- Offshore Outsourcing: Fad or Trend?
- Trend #1: Offshore Business Models Are Growing
- Trend #2: Outsourcing Firms Are Offshoring
- Trend #3: Product Engineering Is Headed Offshore
- Trend #4: Offshore HR and Transaction-Processing Apps Gain Momentum
- Trend #5: New Offshore Project-Management Skills Are Needed
- Conclusion
Trend #4: Offshore HR and Transaction-Processing Apps Gain Momentum
Companies experienced and comfortable with offshoring business processes often begin to wonder what other noncore areas of their operations they can send offshore. Many people have heard about corporations offshoring software development and customer service, but offshore human resources and transaction-processing applications are fairly new areas.

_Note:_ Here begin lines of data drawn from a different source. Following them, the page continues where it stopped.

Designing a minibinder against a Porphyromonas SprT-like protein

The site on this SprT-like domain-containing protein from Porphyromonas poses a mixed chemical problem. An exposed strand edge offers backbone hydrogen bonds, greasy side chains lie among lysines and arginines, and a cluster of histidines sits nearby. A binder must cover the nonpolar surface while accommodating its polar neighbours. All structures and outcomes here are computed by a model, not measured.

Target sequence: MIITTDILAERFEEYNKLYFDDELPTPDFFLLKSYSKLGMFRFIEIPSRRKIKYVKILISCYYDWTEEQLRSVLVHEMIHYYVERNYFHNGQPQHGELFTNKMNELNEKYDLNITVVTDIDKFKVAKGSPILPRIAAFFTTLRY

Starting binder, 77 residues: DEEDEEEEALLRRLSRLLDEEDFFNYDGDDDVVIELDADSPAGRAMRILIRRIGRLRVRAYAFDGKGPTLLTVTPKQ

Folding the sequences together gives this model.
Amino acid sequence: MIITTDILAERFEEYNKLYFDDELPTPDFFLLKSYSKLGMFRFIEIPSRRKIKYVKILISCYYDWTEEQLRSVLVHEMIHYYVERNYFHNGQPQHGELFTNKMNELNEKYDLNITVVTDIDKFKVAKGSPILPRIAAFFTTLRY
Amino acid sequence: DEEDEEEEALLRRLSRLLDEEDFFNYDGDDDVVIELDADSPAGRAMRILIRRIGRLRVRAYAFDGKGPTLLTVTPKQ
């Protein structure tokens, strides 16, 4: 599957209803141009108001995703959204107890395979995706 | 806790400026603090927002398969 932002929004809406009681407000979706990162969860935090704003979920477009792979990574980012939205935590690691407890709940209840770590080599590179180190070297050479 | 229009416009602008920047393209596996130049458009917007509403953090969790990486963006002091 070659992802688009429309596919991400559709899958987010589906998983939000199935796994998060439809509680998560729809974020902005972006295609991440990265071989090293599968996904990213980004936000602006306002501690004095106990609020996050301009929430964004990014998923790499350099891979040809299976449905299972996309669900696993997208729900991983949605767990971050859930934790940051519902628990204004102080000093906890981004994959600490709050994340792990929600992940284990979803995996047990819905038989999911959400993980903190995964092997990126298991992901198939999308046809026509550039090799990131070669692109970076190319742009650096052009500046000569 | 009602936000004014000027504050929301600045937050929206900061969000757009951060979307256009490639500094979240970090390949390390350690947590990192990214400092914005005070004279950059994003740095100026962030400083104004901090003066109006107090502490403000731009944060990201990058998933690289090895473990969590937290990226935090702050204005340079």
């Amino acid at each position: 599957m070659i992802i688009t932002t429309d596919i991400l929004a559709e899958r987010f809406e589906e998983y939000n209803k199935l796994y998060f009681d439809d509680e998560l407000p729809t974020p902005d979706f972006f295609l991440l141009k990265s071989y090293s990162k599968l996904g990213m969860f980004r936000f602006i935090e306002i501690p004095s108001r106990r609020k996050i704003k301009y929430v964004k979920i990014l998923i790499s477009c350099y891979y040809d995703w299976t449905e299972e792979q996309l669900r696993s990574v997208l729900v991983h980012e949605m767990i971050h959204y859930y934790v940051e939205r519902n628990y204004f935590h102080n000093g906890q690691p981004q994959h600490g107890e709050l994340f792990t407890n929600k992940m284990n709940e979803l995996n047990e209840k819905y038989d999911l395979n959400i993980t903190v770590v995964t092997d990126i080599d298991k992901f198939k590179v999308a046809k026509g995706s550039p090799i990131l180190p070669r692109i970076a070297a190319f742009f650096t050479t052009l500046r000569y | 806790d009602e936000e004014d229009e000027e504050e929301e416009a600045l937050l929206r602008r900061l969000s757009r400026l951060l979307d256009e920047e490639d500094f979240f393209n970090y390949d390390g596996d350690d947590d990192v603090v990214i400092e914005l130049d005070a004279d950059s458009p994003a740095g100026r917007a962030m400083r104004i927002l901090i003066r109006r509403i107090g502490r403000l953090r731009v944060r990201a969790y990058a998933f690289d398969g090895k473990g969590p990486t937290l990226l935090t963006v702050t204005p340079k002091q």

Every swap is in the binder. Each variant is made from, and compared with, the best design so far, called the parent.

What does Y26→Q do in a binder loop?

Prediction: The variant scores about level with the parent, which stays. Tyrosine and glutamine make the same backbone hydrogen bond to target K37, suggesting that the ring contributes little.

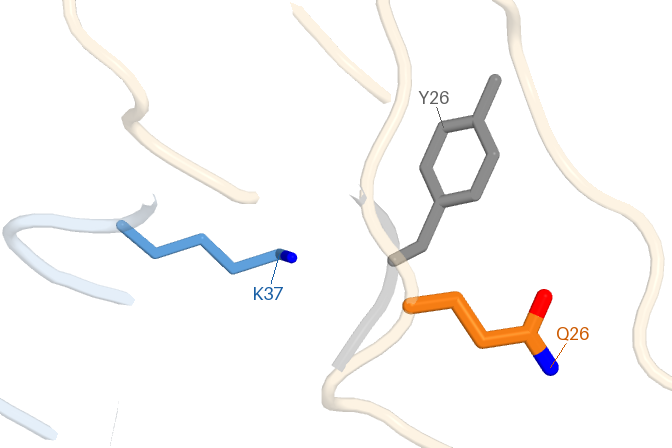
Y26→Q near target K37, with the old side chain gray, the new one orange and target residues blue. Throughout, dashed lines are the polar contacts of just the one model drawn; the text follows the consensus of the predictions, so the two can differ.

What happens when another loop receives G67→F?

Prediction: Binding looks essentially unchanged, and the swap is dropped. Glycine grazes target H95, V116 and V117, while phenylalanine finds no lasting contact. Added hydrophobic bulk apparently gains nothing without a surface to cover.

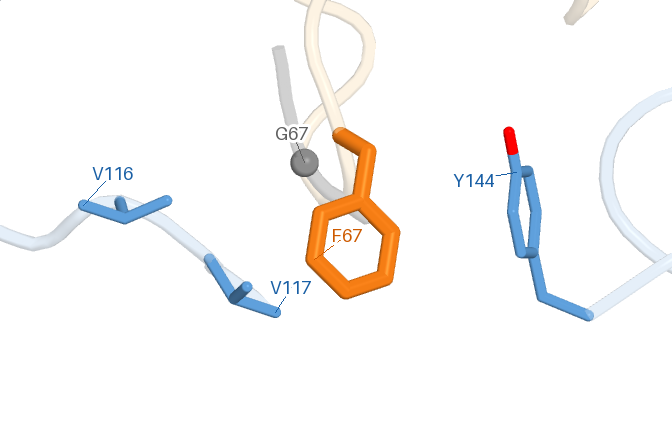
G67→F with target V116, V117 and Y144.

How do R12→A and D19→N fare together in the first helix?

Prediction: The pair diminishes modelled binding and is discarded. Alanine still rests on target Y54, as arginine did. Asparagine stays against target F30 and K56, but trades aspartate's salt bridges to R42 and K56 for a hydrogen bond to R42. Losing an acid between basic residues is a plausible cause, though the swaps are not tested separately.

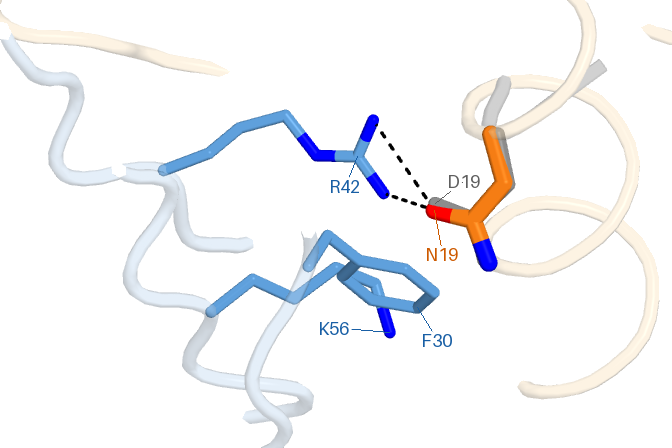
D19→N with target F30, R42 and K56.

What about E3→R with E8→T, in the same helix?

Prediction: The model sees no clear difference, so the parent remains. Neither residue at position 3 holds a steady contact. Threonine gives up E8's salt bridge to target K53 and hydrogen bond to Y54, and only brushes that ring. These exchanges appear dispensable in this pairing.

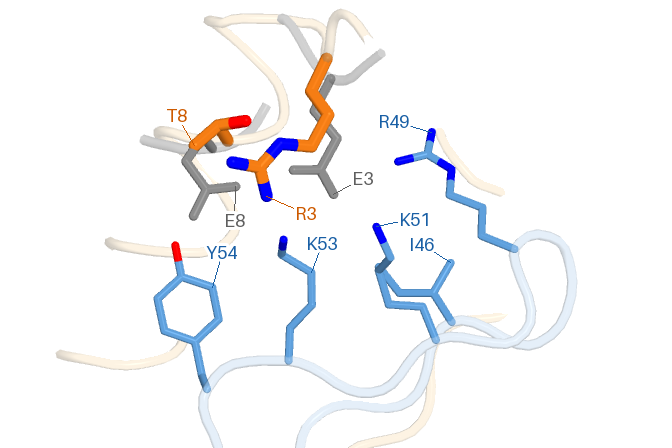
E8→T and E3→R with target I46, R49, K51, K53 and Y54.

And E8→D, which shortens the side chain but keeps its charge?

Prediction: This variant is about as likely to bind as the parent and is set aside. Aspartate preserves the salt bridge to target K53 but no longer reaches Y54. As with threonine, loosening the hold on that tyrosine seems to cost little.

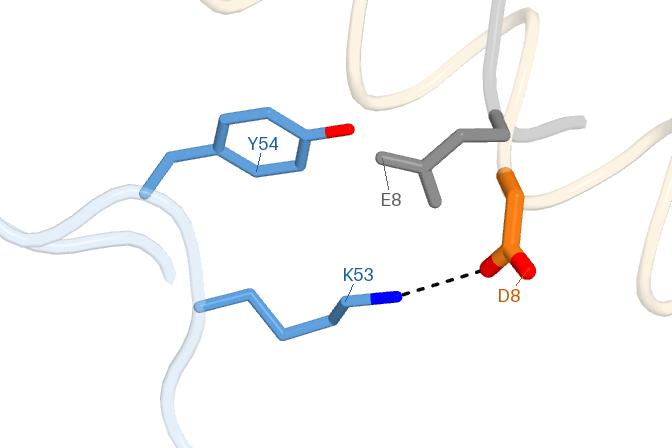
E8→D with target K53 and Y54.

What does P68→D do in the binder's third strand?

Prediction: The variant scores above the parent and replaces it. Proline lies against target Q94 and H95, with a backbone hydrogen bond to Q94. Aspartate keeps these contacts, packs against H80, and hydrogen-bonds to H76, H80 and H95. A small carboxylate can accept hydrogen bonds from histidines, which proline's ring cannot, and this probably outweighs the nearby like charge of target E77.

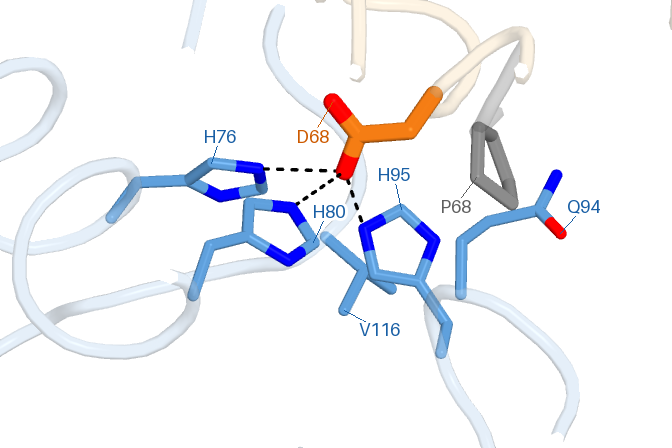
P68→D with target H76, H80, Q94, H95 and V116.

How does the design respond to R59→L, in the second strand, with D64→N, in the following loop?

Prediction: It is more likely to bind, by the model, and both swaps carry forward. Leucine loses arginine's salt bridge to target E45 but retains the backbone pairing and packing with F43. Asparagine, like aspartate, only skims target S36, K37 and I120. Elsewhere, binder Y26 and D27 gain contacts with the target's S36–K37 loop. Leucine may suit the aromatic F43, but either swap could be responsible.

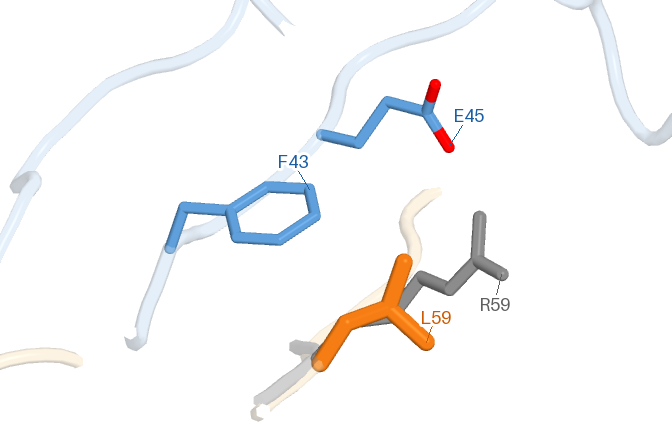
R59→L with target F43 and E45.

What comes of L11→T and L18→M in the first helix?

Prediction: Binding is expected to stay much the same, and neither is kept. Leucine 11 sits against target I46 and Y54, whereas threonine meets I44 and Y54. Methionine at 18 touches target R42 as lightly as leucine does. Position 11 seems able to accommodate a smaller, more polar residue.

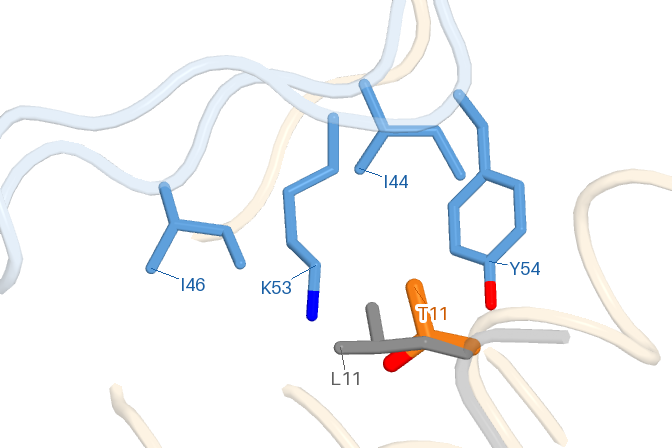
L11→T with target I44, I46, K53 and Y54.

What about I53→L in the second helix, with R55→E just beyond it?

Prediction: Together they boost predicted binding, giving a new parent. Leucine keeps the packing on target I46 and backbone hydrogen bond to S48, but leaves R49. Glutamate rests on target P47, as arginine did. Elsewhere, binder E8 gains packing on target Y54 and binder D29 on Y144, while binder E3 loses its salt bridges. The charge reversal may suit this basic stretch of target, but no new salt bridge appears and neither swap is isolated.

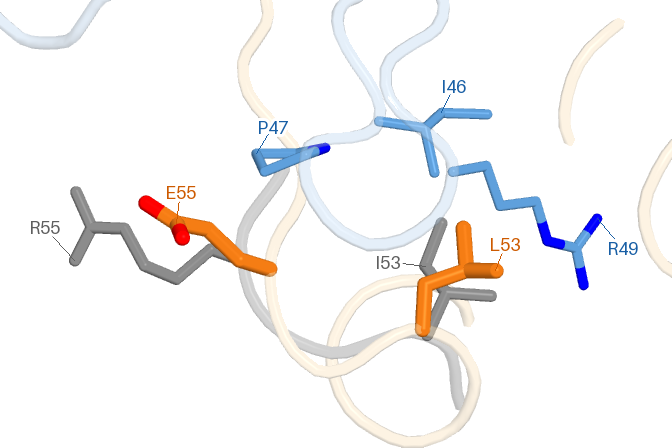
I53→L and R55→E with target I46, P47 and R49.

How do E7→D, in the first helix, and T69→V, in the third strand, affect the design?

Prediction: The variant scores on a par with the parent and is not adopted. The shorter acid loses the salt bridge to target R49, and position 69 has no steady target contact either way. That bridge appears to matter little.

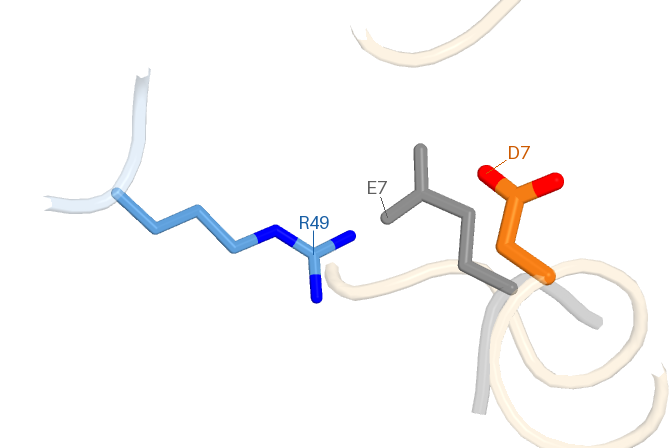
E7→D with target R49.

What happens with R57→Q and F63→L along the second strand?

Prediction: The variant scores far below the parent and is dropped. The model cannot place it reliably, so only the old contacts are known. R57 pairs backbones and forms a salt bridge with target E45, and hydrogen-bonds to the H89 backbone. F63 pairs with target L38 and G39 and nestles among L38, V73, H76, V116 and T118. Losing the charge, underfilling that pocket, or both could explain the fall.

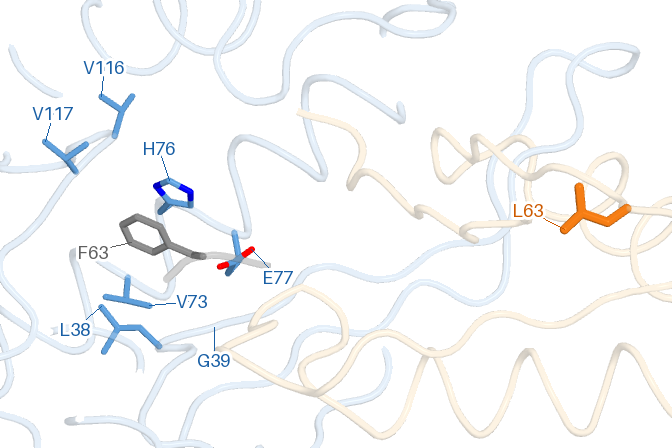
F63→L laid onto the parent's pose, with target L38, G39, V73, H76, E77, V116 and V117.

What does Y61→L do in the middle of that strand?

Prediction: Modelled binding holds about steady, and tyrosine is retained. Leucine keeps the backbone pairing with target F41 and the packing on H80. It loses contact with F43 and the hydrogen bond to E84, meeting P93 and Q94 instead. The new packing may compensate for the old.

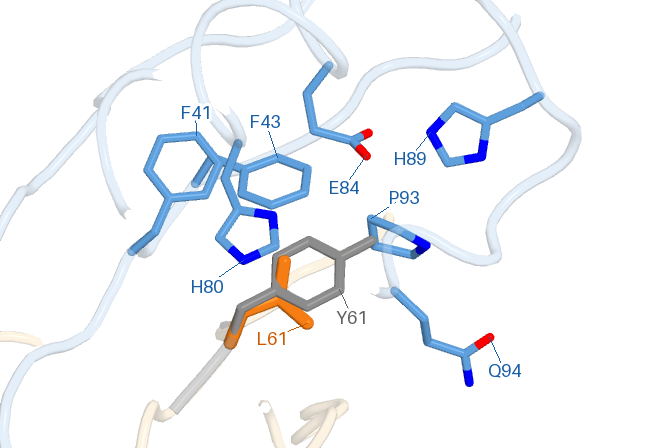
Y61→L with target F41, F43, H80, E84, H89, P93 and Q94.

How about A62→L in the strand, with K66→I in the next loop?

While outsourcing basic HR processes such as payroll, HR call centers, and recruiting has been an accepted best practice for decades, only in the last few years has the necessity of shedding entire noncore functions moved to the forefront of the outsourcing discussion. As more companies accept the notion of HR outsourcing, mega-deals as large as the ones that occurred previously in IT outsourcing are starting to appear. A case in point is Procter & Gamble (P&G) and IBM's 10-year, $400 million global agreement for HR services. In January 2004, IBM assumed operational responsibility for three of P&G's HR shared-services delivery centers in Costa Rica, England, and the Philippines. IBM will absorb about 800 P&G employees.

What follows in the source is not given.